Over the past dozen years, the GAO and the VA/OIG have issued more
than a dozen reports outlining the problems with third party
reimbursement. I hope that the assessment team will not reinvent the
wheel.
We already know that the VA has increased its billings for these
services, but its collection rate has decreased or has remained
stagnant. As a result, in FY13 alone, the VA failed to collect more
than $3 billion in billings. Between FY07 and FY13, the VA left nearly
$23 billion on the table.
The assessment should include specific directives for the improvement
of the entire billings and collections process--from initial billing to
denied claims to appeals of denied claims. The private sector seeks to
maximize reimbursement. The VA should do no less.

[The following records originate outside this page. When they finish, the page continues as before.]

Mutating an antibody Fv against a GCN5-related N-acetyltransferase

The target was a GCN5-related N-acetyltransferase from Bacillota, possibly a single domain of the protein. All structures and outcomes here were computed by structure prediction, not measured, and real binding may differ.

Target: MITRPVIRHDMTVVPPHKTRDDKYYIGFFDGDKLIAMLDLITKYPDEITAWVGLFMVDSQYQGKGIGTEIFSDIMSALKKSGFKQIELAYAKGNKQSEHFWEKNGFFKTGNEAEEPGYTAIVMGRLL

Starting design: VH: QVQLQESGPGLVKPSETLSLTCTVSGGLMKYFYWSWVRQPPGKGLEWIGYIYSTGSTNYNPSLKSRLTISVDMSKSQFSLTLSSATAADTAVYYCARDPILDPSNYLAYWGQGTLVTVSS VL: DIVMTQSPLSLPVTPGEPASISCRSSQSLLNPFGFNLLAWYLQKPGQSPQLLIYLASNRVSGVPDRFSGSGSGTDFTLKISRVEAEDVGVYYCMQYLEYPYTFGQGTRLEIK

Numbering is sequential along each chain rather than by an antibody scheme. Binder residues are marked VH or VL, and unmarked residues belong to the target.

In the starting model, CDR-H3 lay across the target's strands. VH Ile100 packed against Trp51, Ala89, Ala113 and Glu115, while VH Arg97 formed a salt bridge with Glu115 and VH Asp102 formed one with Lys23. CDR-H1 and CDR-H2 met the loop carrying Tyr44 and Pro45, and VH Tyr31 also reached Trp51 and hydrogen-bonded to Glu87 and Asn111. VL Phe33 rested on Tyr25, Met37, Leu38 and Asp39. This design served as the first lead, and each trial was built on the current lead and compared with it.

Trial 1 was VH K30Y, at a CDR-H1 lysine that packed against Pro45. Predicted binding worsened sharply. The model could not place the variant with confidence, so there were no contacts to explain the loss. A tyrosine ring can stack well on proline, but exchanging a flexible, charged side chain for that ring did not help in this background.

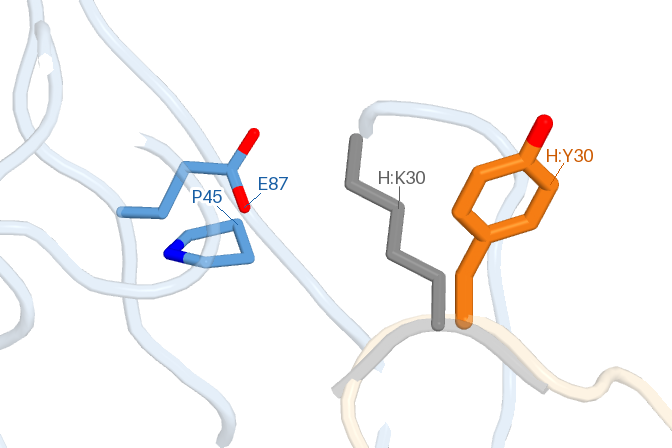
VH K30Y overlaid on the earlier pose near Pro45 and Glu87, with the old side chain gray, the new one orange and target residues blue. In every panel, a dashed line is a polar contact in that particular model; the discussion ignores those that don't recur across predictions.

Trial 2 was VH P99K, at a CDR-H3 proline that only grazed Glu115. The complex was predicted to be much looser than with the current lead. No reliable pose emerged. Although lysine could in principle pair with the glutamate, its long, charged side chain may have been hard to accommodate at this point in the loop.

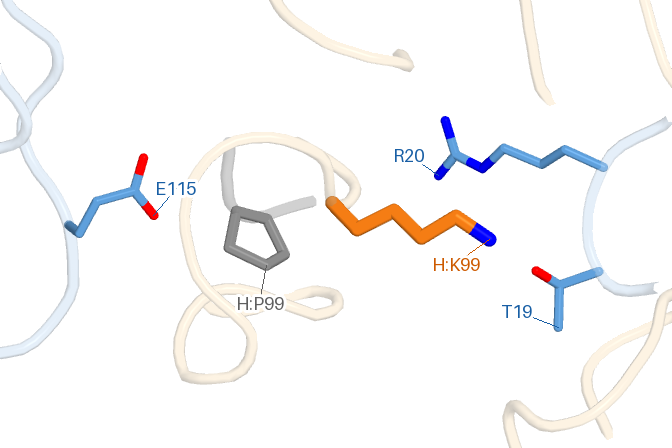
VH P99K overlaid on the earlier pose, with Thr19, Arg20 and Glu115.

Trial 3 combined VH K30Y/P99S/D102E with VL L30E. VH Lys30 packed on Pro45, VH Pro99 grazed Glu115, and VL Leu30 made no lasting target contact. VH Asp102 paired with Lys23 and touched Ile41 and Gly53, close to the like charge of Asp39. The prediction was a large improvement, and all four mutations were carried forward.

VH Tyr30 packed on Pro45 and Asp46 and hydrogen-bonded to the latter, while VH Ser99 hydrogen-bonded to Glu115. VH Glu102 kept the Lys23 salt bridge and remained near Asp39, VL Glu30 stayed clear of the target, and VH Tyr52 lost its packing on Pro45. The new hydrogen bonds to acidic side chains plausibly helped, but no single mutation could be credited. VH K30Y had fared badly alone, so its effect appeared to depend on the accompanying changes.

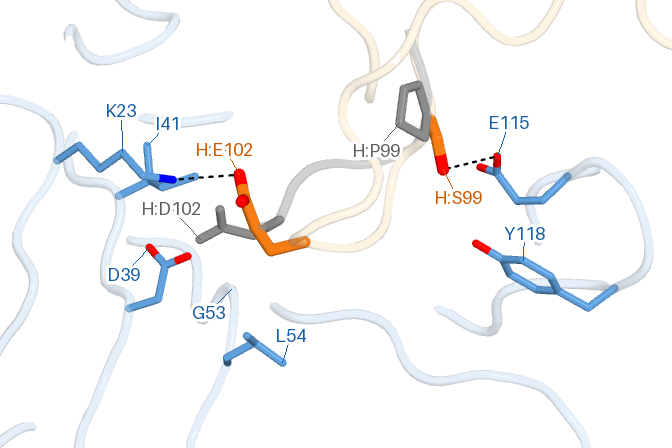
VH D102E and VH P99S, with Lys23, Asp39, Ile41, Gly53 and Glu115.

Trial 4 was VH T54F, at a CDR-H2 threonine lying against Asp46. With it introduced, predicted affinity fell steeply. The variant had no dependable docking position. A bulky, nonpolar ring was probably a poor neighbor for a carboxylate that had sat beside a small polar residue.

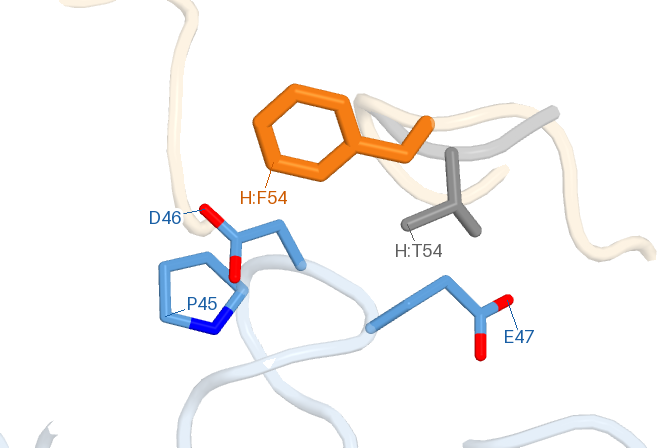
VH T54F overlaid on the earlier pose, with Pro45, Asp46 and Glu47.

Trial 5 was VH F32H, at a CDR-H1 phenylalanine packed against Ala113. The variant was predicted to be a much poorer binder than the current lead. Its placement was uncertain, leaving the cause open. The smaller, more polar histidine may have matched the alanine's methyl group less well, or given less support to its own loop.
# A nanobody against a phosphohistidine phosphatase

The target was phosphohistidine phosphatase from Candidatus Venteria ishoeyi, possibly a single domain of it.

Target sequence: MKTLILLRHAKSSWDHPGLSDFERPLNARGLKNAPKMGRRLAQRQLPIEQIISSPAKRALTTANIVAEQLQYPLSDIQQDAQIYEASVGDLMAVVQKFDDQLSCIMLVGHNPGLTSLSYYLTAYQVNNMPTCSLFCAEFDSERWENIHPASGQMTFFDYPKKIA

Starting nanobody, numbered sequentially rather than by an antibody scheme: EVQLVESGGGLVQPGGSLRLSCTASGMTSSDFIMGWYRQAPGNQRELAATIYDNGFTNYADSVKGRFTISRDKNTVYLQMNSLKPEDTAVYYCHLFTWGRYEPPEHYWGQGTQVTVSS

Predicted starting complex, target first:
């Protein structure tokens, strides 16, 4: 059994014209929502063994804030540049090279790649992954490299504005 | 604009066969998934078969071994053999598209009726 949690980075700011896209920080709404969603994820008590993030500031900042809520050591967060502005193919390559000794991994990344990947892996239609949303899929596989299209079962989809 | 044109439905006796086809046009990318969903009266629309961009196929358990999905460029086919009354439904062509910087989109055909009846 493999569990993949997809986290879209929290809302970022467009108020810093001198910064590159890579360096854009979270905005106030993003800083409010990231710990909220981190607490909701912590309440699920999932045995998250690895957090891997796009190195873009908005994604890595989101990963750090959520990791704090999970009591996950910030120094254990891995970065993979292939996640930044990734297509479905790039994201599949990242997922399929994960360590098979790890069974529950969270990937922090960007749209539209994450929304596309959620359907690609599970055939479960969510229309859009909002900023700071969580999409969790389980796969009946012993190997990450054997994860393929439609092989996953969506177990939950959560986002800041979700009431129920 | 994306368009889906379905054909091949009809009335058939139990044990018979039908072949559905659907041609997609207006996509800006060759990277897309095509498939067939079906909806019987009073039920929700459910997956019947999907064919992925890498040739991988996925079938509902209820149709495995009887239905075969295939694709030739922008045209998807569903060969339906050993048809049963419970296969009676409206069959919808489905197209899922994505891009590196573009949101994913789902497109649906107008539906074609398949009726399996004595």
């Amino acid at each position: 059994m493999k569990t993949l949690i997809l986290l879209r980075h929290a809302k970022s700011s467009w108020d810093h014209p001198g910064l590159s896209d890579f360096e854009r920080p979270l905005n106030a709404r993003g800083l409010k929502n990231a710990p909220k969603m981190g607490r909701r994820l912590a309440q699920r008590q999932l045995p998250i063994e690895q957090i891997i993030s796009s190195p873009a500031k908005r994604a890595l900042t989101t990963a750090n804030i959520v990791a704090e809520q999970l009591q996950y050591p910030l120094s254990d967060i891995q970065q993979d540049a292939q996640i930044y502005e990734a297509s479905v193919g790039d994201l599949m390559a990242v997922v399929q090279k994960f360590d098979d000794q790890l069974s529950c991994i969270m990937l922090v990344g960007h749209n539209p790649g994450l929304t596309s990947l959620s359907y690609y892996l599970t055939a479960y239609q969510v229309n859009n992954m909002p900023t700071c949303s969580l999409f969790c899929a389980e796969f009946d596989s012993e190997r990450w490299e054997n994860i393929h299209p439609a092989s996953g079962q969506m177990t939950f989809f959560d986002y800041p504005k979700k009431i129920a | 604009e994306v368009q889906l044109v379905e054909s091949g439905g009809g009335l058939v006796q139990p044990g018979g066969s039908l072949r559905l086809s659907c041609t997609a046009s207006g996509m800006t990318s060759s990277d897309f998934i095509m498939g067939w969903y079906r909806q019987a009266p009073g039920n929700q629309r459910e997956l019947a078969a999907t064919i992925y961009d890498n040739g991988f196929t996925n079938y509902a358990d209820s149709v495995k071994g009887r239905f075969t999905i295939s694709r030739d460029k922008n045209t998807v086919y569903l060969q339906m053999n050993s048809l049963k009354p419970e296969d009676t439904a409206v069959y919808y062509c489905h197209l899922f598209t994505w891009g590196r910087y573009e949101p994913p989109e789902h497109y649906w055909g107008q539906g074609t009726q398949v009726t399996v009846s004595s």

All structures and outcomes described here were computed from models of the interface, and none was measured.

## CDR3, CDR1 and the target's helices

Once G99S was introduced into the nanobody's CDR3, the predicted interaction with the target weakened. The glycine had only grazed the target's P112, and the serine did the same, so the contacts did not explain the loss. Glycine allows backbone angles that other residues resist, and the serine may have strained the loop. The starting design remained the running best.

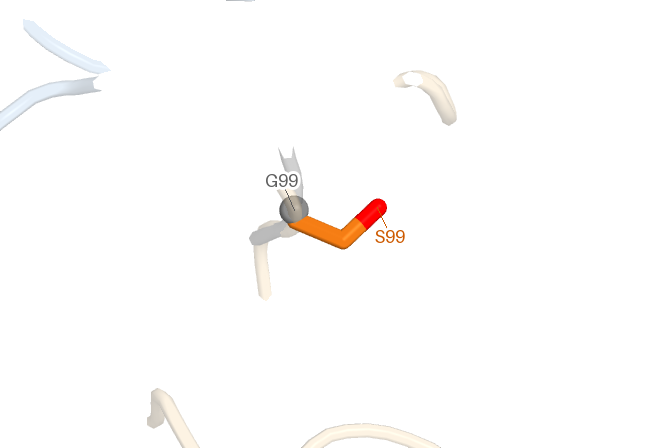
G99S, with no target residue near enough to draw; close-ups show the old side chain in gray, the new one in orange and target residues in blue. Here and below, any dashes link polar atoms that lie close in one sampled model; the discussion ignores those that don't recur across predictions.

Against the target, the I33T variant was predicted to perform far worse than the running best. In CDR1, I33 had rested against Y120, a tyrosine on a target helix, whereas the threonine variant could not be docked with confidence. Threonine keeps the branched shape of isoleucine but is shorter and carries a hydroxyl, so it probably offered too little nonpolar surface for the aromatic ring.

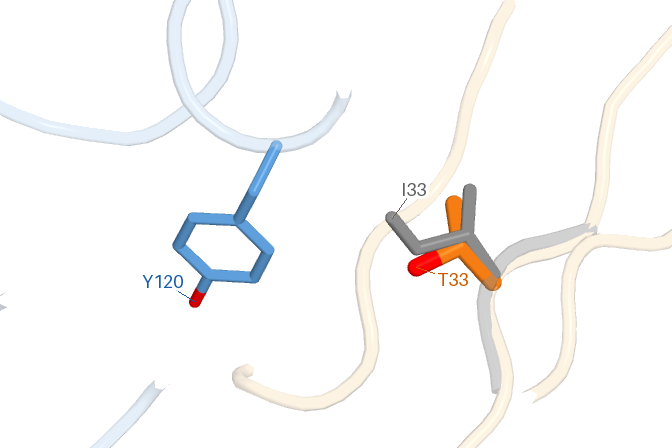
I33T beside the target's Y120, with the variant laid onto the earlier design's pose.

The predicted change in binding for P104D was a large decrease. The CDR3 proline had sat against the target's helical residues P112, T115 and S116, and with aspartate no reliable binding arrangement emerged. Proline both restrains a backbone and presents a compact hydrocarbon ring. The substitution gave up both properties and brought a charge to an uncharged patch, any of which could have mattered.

The SPEAKER pro tempore. The question is on the motion offered by the
gentleman from Florida (Mr. Miller) that the House suspend the rules
and agree to the conference report on H.R. 3230.
The question was taken.
The SPEAKER pro tempore. In the opinion of the Chair, two-thirds
being in the affirmative, the ayes have it.
Mr. MILLER of Florida. Mr. Speaker, on that I demand the yeas and
nays.
The yeas and nays were ordered.
The SPEAKER pro tempore. Pursuant to clause 8 of rule XX, further
proceedings on this motion will be postponed.